陆则想到了什么,又问:「所以, 你上次也是因为这样, 才躲了我好几天,不好意思见我?」
许青延沉默片刻, 僵硬的点了点头。
陆则笑得宽和, 拍了拍他的脑袋:「这种事情很正常, 证明你身体健康,不用不好意思。」
许青延嘴唇微动,想说不是的, 这不正常。
没有一个男人的……幻想对象……是另一个男人。
陆则浑然不知他在想什么,体贴的没有再问什么, 只是又看了他一眼,道:「穿的那么少, 赶紧进屋吧, 别等明天起来感冒了。」
许青延满脑空白, 被他推着往卧室走去。
屋内炉子还在燃着,比之外面要温暖不少。许青延手脚僵硬地进了屋子, 脑子混乱不堪, 还没反应过来自己要做什么, 陆则便看着他道:「还在不好意思呢?」
许青延愣了愣, 随即僵硬地低下头。
陆则笑道:「看你这样子, 是还记得自己梦到了什么人?才这么不好意思?」
许青延脸色倏地一变,随即嘴角扯了扯,声音有些慌:「陆、陆哥。」
他把头埋的更深:「你别开我玩笑了……」
陆则见状一顿,随即无奈笑笑:「好,不开你玩笑了。」
他又揉了揉他的头发:「那我先回去了,记得早点休息。」
直到关门的声音响起,许青延一直僵硬的背才稍稍缓了一些,却仍旧背对着房门,不敢回头。

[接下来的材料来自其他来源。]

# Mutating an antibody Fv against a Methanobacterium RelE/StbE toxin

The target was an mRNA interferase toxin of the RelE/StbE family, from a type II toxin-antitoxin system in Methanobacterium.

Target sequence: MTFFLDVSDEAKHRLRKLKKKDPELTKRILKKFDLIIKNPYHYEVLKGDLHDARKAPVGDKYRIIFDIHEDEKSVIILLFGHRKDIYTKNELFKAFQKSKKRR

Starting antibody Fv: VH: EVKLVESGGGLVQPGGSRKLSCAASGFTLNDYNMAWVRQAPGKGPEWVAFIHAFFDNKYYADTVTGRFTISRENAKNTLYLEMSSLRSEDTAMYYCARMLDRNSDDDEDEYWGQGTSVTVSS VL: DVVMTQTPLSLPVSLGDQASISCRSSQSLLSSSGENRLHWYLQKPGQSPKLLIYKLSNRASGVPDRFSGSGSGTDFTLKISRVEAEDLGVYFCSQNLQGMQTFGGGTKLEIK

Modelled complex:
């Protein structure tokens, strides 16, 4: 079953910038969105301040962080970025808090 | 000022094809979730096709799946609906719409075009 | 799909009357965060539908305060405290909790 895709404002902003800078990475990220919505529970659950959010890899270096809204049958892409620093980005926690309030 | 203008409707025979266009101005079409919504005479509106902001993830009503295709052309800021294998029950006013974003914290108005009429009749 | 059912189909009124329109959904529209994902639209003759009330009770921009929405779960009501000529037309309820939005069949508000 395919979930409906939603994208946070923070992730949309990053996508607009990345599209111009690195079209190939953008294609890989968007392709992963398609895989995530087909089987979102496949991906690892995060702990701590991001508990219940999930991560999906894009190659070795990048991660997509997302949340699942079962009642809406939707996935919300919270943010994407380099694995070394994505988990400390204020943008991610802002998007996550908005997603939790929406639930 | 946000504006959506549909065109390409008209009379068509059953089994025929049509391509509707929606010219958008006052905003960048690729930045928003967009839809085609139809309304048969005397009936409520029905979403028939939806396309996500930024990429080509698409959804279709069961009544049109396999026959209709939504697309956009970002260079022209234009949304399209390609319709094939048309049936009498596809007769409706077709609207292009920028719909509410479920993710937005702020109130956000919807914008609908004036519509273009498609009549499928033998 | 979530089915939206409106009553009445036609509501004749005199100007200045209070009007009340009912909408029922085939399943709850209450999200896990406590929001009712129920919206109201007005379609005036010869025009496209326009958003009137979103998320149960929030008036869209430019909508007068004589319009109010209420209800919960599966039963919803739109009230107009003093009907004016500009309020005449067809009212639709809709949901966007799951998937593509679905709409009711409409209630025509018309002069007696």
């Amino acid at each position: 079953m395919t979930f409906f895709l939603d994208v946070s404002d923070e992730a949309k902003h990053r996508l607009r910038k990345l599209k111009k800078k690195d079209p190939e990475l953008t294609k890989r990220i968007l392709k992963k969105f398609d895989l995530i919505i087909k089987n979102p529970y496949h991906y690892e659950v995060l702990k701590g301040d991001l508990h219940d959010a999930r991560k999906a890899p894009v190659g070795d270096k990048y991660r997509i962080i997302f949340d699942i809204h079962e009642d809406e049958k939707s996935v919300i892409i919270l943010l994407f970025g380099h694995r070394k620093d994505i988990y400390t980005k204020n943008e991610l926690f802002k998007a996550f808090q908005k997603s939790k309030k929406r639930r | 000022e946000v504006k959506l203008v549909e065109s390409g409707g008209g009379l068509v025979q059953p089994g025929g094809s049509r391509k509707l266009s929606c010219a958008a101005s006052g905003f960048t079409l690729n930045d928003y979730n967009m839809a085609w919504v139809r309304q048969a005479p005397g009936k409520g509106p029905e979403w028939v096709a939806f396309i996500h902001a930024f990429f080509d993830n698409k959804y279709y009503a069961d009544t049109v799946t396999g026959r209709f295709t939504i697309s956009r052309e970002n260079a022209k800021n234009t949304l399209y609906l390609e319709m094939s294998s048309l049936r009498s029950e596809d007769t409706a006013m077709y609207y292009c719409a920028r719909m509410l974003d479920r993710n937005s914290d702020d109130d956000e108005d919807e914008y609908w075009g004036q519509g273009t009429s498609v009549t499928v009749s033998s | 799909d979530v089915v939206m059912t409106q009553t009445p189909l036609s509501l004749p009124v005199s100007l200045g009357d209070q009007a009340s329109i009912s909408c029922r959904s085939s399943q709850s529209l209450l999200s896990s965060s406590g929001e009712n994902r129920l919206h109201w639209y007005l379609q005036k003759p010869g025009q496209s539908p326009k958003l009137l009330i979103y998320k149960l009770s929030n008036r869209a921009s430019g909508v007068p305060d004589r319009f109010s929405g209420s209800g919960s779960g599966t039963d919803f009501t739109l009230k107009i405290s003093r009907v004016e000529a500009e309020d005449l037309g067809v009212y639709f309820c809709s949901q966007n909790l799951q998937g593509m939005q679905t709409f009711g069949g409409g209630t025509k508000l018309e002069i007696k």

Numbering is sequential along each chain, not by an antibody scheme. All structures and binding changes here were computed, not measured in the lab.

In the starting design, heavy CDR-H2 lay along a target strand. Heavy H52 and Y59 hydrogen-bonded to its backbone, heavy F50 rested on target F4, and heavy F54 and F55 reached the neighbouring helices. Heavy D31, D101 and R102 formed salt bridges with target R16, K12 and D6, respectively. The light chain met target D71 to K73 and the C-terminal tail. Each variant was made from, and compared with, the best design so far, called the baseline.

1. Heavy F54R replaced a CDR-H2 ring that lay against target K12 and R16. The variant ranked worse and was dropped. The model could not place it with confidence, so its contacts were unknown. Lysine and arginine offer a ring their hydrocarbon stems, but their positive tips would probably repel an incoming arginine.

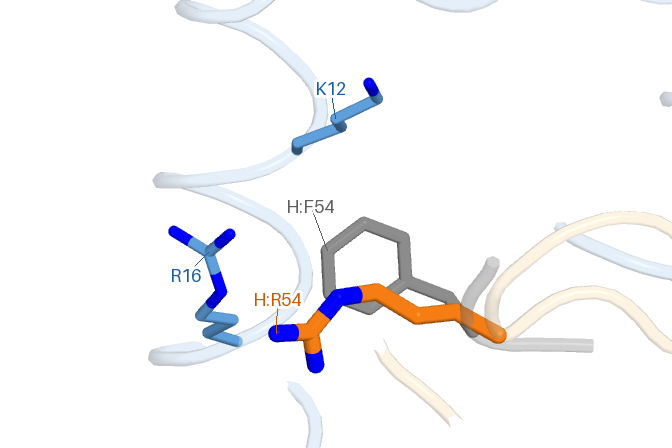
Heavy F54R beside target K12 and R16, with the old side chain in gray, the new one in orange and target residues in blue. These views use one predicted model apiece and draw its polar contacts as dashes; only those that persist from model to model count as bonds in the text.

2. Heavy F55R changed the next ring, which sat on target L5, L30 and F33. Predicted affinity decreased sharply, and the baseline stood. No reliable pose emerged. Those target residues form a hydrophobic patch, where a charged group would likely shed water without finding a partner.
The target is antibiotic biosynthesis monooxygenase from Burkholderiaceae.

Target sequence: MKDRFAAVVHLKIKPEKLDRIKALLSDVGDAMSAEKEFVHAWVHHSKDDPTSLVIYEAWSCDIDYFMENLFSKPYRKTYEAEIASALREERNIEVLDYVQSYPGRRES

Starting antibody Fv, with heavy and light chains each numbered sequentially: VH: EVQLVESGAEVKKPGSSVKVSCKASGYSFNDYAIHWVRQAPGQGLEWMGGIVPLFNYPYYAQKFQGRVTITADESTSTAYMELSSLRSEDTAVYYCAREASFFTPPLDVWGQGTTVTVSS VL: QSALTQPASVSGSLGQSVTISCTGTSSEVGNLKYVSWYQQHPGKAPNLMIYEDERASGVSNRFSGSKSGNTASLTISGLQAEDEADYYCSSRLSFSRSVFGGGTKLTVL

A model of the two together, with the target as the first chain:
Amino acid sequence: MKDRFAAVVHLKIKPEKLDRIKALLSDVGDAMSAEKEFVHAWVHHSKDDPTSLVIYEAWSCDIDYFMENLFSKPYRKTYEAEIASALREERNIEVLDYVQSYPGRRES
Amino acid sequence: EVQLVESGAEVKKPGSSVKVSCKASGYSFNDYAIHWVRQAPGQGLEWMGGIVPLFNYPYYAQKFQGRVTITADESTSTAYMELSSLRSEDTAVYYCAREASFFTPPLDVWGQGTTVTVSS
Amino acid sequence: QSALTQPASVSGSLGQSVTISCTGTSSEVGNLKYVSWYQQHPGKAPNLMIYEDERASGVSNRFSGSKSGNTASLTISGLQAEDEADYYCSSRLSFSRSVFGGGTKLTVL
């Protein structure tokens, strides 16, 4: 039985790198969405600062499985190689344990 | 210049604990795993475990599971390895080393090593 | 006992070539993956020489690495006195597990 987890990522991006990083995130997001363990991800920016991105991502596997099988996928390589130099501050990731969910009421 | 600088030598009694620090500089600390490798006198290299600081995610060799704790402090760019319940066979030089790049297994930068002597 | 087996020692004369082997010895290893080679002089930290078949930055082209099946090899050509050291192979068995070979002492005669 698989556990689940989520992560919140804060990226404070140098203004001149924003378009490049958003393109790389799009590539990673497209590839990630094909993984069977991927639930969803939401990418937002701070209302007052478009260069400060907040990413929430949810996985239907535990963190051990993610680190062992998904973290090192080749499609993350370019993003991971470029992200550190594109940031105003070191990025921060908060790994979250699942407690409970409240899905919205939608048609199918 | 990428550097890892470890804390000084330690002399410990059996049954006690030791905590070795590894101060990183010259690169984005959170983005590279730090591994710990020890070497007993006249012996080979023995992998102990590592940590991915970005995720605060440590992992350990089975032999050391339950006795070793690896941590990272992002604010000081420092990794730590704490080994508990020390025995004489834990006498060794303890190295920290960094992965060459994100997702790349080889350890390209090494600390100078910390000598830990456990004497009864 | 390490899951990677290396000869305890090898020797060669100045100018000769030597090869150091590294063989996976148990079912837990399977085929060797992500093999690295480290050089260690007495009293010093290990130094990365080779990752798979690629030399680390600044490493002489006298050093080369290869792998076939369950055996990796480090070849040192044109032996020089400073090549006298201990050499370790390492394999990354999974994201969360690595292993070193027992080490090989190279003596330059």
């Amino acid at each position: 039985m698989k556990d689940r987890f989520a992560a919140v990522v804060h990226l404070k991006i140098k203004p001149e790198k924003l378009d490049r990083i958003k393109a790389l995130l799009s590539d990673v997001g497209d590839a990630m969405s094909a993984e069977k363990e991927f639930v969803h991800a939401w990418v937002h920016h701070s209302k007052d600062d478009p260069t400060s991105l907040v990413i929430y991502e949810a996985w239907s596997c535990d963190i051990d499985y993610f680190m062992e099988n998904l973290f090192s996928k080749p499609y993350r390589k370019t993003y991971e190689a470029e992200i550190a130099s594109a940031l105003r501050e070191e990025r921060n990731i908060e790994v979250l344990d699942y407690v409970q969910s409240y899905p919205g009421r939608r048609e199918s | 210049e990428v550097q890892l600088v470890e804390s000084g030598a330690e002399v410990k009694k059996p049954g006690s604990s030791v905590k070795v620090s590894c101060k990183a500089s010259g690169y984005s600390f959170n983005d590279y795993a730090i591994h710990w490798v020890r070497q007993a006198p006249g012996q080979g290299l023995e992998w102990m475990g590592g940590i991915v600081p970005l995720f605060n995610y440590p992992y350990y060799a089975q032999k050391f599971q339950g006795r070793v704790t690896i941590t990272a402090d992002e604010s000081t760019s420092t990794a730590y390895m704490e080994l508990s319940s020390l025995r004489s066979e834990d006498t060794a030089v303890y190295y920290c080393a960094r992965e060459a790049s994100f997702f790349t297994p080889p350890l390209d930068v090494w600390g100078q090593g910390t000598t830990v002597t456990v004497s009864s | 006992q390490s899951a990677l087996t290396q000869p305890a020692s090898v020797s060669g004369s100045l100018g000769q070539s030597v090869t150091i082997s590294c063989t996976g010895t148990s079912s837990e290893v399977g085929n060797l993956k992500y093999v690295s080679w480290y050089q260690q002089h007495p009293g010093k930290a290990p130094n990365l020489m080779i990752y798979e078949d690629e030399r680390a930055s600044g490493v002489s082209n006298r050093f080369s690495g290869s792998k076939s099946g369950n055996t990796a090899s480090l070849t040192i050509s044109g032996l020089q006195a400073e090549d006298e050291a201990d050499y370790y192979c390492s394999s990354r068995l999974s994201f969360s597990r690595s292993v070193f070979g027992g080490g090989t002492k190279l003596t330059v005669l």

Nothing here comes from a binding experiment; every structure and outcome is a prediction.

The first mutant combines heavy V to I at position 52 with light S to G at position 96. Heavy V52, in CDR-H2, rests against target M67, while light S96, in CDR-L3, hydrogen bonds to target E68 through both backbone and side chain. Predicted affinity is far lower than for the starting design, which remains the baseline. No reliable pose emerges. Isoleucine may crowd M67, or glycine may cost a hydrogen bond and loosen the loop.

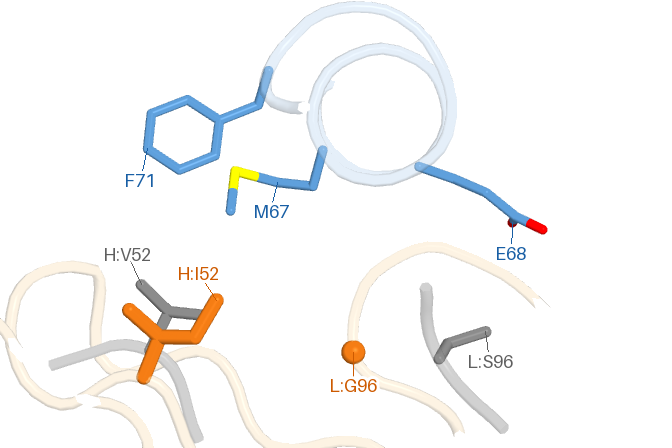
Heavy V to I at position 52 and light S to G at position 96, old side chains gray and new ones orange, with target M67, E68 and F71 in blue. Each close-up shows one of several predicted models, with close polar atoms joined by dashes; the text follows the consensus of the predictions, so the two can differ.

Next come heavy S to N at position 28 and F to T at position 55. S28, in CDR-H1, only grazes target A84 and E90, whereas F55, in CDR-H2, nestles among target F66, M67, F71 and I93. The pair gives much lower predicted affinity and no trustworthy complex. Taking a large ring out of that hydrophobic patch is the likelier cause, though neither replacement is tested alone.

不知过了多久,手中的衣服冰的有些刺骨,他这才慢吞吞地找了个衣架,把衣服挂在了炉子旁边,最后一步一步走到了床上。
灯已经被熄灭,半空中一片黑暗。
许青延睁大眼睛,脑海里满是梦中两人纠缠相依的情景,缩在被窝里的手紧紧攥住了掌心,疼痛都不自觉。
一夜无眠。
另一边,陆则动作自如地回了卧室,777不由在脑海中问道:【宿主,你为什么不藉此机会挑明呢?】
陆则安然地上了床,道:【不急,还差最后一剂药。】
777若有所思。
……
许青延这几天都有些心不在焉。
具体表现为一些基础的数据都能算错。李会计看了有些不可思议,抬眸看着许青延:「小许啊,你最近是不是身体有些不舒服啊?」
「啊?」许青延愣愣抬眸。
「你看。」他点了点纸张:「这两个最基础的地方都能算错,可不是你平时的风格啊。」
他关心道:「你要是最近身体不太舒服,就请个假好好歇两天,休息休息。」
许青延怔愣了许久,才慢慢道:「抱歉。」
「我最近可能有些累,状态不太好,让您担心了。」
他起身,把那张数据拿了过来:「我没什么事,不用请假,就是……过了这今天就好了。」
他抿着唇勉强沖他笑了笑:「这份数据我再改改,抱歉李师傅,给您添麻烦了。」
李会计皱了皱眉,见他坚持也没再说什么:「你自己的身体自己知道,别勉强。」
许青延点头应好。
笔尖在纸上不住地滑动,许青延整个人好像都被分成了两半。
一半强迫自己沉浸在工作中,像是个机器冷硬毫无机质;另一半则陷入了深深的混乱与背德之中,良心与道德在撕扯他的灵魂,让他整个人如坠深渊,连呼吸都好像是在夹缝中求生。
艰难,浑噩。
他对陆则有超出朋友、兄弟之外的感情。
十几年学习的知识没有告诉过他这是什么,但图书馆和书店那些藏书中「同性恋」、「噁心」、「精神病」之类的用词已经将这种事归类为错误,归类为禁忌。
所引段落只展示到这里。